James Rich <james@xxxxxxxxxxx> 
Sent by: midrange-l-bounces+rob=dekko.com@xxxxxxxxxxxx
12/14/2004 03:31 PM
Please respond to
Midrange Systems Technical Discussion <midrange-l@xxxxxxxxxxxx>


To
Midrange Systems Technical Discussion <midrange-l@xxxxxxxxxxxx>
cc

Subject
Re: The Day the Music Dies (was:  RE: backup spool file)

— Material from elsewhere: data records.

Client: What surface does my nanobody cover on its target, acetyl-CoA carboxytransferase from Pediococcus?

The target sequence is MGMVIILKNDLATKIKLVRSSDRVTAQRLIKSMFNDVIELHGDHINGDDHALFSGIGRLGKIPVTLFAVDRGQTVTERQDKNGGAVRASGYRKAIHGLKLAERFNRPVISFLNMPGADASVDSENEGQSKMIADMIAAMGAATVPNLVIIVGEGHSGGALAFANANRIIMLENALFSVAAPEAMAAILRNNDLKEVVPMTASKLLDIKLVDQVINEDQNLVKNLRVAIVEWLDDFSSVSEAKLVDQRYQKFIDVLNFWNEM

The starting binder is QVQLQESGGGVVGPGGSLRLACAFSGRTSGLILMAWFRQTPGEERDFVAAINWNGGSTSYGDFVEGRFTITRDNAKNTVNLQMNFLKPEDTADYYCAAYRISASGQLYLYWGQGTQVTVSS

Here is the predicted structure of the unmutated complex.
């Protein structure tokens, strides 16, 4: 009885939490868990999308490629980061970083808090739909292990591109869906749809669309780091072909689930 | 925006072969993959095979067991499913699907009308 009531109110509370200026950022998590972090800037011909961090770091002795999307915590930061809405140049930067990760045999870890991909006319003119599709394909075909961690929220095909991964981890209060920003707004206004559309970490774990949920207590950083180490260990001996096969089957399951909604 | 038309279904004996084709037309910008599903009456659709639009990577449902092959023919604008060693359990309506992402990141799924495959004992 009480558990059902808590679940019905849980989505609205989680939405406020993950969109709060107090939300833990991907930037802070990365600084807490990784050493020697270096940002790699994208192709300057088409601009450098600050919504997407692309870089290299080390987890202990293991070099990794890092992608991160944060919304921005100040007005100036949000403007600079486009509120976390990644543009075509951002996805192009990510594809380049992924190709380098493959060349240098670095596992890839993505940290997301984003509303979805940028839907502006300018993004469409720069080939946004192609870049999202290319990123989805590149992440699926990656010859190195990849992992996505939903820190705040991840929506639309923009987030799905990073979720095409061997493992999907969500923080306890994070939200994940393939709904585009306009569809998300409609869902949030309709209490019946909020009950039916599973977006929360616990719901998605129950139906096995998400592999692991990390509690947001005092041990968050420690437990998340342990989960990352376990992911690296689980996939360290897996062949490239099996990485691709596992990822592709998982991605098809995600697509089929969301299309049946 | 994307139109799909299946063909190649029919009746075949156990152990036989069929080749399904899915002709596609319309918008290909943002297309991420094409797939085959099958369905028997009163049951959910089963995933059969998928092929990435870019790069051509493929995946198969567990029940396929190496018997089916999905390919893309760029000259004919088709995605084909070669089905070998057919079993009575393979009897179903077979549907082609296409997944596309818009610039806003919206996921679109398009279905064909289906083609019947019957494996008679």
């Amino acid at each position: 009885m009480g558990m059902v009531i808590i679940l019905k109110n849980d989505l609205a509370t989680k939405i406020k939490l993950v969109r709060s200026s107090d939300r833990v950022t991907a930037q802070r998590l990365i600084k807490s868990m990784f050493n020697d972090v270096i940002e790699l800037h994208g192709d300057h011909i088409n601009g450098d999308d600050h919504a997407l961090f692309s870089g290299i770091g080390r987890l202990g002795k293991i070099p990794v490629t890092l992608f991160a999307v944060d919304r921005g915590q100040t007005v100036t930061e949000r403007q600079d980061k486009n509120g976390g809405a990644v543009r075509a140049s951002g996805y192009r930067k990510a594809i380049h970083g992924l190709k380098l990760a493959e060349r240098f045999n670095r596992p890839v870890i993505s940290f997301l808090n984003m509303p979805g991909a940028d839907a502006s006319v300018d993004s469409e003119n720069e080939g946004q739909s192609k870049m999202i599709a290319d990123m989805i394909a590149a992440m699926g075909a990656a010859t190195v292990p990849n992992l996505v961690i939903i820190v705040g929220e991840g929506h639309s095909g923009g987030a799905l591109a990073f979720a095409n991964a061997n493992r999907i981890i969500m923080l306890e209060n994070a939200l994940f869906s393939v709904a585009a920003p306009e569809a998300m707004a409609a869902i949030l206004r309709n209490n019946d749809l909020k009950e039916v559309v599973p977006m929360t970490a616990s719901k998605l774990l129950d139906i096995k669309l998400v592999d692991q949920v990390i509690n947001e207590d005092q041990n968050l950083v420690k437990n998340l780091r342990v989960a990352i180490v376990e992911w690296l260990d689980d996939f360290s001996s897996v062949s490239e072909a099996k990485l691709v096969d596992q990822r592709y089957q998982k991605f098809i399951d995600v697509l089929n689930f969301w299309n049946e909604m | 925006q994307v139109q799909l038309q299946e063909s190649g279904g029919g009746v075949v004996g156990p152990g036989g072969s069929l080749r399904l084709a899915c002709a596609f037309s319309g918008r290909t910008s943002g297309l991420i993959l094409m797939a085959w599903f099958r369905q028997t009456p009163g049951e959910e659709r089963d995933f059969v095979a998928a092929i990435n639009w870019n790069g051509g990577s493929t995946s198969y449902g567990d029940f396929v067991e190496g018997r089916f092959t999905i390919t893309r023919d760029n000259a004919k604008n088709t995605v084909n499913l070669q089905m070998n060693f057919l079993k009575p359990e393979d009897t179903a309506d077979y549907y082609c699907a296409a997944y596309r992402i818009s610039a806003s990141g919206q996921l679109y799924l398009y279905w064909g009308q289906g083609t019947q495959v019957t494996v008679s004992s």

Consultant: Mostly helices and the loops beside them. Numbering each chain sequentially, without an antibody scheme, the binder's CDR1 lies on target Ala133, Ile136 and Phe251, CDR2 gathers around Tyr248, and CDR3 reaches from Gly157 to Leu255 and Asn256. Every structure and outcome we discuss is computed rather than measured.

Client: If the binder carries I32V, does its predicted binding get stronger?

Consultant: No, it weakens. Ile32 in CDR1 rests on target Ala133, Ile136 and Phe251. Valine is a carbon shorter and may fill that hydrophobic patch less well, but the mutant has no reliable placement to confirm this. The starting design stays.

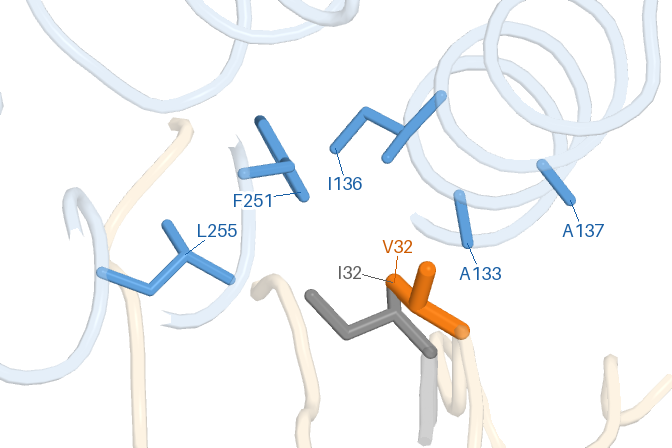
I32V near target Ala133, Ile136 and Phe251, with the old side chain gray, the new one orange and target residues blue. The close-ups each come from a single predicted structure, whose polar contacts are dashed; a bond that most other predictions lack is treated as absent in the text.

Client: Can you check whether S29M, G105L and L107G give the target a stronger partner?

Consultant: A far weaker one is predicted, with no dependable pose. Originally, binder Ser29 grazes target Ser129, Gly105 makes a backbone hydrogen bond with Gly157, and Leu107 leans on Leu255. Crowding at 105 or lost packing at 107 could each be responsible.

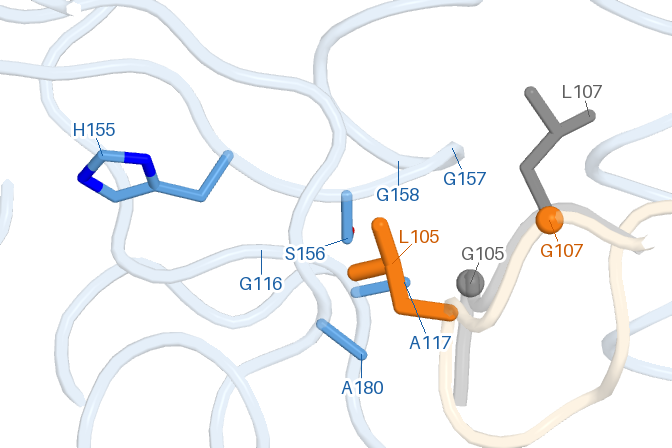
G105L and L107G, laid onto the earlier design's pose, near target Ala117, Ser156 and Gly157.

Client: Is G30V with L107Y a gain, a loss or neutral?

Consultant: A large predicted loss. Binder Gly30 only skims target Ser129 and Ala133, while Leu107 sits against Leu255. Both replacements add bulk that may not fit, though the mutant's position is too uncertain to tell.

On Tue, 14 Dec 2004, Al Barsa wrote:

> You can always make a command parameter bigger.
>
> The problem is what do you do with fields for system output files.  The
> output file for DSPOBJD has three fields, ODCPVR, ODCVRM and ODPVRM 
which
> are all six bytes long.  If you change the length of these fields, this
> will cause logic in programs to break.

And Vern wrote:

> The SYSLVL parameter of RTVOBJD takes a 9-character variable. The format 
is
> VnnRnnMnn. But, as Al says, there are lots of places that use 
6-character
> format - not the least being all the TGTRLS parameters, which are now
> defined as *CHAR-8.

Why use fixed lengths at all?  Make the VRM be a "string" that can be any 
length.  Heck, in linux you can even add your own custom tag to the "VRM" 
(i.e. something like 2.6.9-we_did_this) and all the tools handle it just 
fine.  Why couldn't the iSeries do something similar?

James Rich

It's not the software that's free; it's you.